Predictably, however, the young prince had already found ways to relieve his frustration. Shortly before his wedding, at a military camp in Ireland, he met one Nellie Clifden, “a lady of easy virtue,” as Ridley puts it, using an appropriately Victorian euphemism. The meetings are recorded in Bertie’s diary, where the initials “N.C.” appear by a series of dates, in what became a lifelong habit — adultery recorded as appointments. To his parents, Bertie’s “fall” was a catastrophe, compounded by the fatal fever that flared in Albert after a long walk in cold rain remonstrating with Bertie. The queen never recovered from her husband’s death from typhoid at the age of just 42 and never forgave Bertie for his role in it.
Freed from his father’s control and barely restrained by his marriage, Bertie came of age in the 1860s, “a decade of sexual liberation,” and embraced exactly the milieu his parents feared: “the shooting, hunting, gambling swells whom Prince Albert had so deplored.” It’s hard to cheer for this escape into purposeless luxury, in which the son’s great blow against his mother’s authority is to take up smoking. The members of the prince’s ever-shifting inner circle are social climbers, gossips, hypocrites and sybarites. He spends his time at country-house parties where adulterous “corridor creeping” is a sport as central as shooting or hunting, and more than one of his friends goes bankrupt entertaining the prince and his gargantuan appetite. Although unusually for his time he is not anti-Semitic, this would be a more admirable trait if his generosity seemed to extend beyond Rothschilds. The best anyone seems to be able to muster of Bertie is that he’s good-natured, as long as he’s not bored and is getting his way. Despite the inherent fascination of his vanished world, the prince himself hardly makes for edifying company.
The biography began as a study of the women in Bertie’s life: Victoria, Alix and his many mistresses — who included Winston Churchill’s mother, Jennie; Daisy, Countess of Warwick; the actress Lillie Langtry; and Susan Vane-Tempest, who had the dubious distinction of being the only mistress whose pregnancy could be “credited with certainty” to the prince, although no one knows what became of their child. But when Ridley was unexpectedly given full access to the king’s archive, the project grew, along with her sympathy for her subject. It’s a shame that the women shrink as Bertie expands, however: Their stories become tantalizingly condensed, and the cost to individual women of the prince’s “admiration” is barely felt. For all the language of destruction — scandals that “tore apart the Marlborough House set” or “almost derailed Bertie’s life” — we know from the start that the prince will never pay.
Ridley is a thorough and scrupulous biographer who refuses to speculate beyond the evidence, much of which was equally scrupulously destroyed. The result is a cautious book in which the subject is ultimately damned by his biographer’s faint criticism.
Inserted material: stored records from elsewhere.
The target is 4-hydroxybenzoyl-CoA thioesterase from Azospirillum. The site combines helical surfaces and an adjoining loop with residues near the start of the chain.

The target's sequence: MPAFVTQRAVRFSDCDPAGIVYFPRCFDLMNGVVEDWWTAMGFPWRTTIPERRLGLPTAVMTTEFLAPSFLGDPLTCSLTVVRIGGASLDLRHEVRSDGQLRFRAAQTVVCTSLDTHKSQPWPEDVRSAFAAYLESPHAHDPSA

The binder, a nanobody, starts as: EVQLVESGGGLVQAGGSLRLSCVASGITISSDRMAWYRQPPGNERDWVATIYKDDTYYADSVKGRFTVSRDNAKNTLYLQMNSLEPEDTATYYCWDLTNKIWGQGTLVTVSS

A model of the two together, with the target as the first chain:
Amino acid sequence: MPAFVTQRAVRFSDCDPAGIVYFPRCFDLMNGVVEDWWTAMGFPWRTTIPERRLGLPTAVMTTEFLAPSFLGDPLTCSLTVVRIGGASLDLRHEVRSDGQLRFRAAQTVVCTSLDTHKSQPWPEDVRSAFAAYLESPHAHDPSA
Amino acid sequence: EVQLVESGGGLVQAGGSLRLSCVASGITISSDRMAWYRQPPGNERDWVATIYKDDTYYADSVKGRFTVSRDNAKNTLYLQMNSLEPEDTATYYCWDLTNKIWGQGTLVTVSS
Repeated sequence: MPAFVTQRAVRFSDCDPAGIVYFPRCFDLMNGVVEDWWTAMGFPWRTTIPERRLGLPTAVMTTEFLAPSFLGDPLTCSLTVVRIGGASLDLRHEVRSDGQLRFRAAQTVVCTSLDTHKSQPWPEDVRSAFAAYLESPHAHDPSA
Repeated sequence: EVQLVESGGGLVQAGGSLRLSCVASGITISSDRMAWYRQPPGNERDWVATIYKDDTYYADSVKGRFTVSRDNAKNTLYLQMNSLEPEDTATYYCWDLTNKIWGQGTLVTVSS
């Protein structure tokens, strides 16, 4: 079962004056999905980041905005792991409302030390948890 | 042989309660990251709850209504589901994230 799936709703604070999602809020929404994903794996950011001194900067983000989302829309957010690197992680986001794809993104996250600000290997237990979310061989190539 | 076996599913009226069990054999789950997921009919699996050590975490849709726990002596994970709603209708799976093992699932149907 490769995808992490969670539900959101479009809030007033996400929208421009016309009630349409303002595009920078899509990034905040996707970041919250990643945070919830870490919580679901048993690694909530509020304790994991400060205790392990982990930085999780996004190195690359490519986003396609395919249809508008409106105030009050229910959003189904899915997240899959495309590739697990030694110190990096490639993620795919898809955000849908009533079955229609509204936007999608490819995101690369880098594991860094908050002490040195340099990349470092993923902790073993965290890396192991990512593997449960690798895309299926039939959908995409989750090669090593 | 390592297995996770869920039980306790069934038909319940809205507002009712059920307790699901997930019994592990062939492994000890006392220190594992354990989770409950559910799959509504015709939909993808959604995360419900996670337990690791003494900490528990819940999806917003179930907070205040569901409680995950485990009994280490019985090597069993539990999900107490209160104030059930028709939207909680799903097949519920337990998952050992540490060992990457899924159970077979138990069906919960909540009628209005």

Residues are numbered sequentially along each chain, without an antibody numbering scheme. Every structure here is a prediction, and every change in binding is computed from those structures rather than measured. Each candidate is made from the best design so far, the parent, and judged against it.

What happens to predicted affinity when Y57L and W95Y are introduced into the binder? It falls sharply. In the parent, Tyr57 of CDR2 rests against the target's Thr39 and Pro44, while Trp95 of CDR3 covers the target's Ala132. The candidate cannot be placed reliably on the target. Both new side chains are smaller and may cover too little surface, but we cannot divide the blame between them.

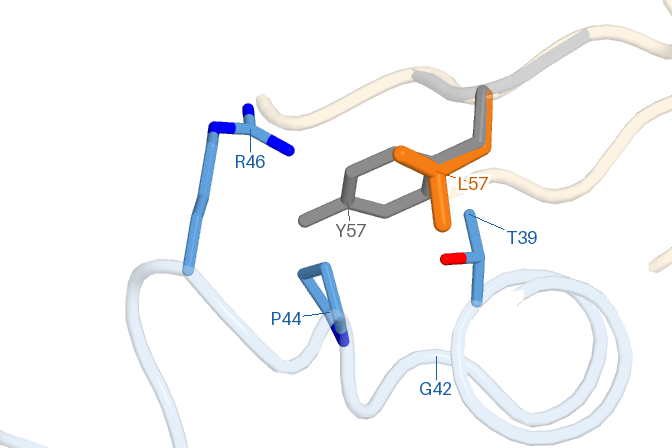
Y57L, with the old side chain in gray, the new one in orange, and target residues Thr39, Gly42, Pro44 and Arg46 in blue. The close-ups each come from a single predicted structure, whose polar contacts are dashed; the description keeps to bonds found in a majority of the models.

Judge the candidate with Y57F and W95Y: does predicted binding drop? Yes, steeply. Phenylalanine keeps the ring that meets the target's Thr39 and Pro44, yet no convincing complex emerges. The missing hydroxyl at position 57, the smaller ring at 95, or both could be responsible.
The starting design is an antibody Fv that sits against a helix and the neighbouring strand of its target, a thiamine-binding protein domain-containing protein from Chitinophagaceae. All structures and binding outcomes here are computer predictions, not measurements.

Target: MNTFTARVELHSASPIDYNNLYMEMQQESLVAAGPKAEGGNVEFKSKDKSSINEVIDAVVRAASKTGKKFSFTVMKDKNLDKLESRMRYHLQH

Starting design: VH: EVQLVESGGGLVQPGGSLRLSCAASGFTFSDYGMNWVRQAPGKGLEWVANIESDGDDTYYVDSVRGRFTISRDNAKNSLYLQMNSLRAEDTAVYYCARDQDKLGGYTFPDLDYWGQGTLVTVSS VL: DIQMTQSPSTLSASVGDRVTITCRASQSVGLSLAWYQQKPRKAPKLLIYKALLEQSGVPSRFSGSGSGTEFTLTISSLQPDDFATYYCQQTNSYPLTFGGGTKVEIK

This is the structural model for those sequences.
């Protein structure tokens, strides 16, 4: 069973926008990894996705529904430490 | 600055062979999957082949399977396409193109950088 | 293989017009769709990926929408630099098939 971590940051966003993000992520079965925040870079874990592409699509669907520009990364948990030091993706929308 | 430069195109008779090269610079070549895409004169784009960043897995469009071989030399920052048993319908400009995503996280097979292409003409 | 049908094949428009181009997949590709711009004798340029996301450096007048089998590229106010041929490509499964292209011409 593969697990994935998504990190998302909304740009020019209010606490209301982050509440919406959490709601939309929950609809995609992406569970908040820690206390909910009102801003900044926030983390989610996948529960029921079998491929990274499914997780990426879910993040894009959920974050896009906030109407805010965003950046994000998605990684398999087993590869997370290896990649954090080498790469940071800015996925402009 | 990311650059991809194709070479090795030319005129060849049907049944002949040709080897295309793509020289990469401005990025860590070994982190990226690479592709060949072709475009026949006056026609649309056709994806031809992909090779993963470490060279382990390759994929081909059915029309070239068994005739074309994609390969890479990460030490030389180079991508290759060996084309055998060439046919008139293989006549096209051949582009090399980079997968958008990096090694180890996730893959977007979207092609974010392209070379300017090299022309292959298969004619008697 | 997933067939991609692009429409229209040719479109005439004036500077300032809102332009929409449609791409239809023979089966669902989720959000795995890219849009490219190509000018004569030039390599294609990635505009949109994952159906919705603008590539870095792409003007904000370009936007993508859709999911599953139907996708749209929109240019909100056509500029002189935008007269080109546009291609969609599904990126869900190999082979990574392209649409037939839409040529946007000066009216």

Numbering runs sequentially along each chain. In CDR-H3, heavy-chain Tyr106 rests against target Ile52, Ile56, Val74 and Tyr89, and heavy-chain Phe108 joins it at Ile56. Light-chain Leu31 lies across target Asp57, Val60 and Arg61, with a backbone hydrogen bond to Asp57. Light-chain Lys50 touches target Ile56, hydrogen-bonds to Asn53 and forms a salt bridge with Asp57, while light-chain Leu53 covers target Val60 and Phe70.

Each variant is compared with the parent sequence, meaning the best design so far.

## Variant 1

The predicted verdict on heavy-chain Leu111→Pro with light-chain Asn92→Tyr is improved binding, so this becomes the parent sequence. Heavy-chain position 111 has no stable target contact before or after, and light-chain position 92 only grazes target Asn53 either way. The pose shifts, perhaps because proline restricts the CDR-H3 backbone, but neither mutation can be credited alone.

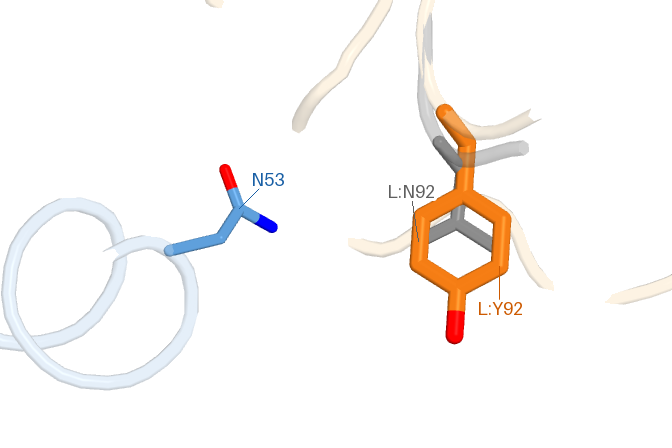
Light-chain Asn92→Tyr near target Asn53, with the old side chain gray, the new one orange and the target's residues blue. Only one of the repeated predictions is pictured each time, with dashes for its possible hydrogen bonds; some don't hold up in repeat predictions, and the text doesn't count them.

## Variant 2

When Bertie coldly cuts an upstart courtier, he is mildly rebuked for pulling rank — “perhaps the least attractive of royal characteristics.” But the prince has nothing but rank — no power, no job, no responsibility — and, “for all his affability,” he never forgets it. It would take a far more glittering legacy to obscure that fact.
Joanna Scutts is a freelance writer and adjunct professor at New York University’s Gallatin School.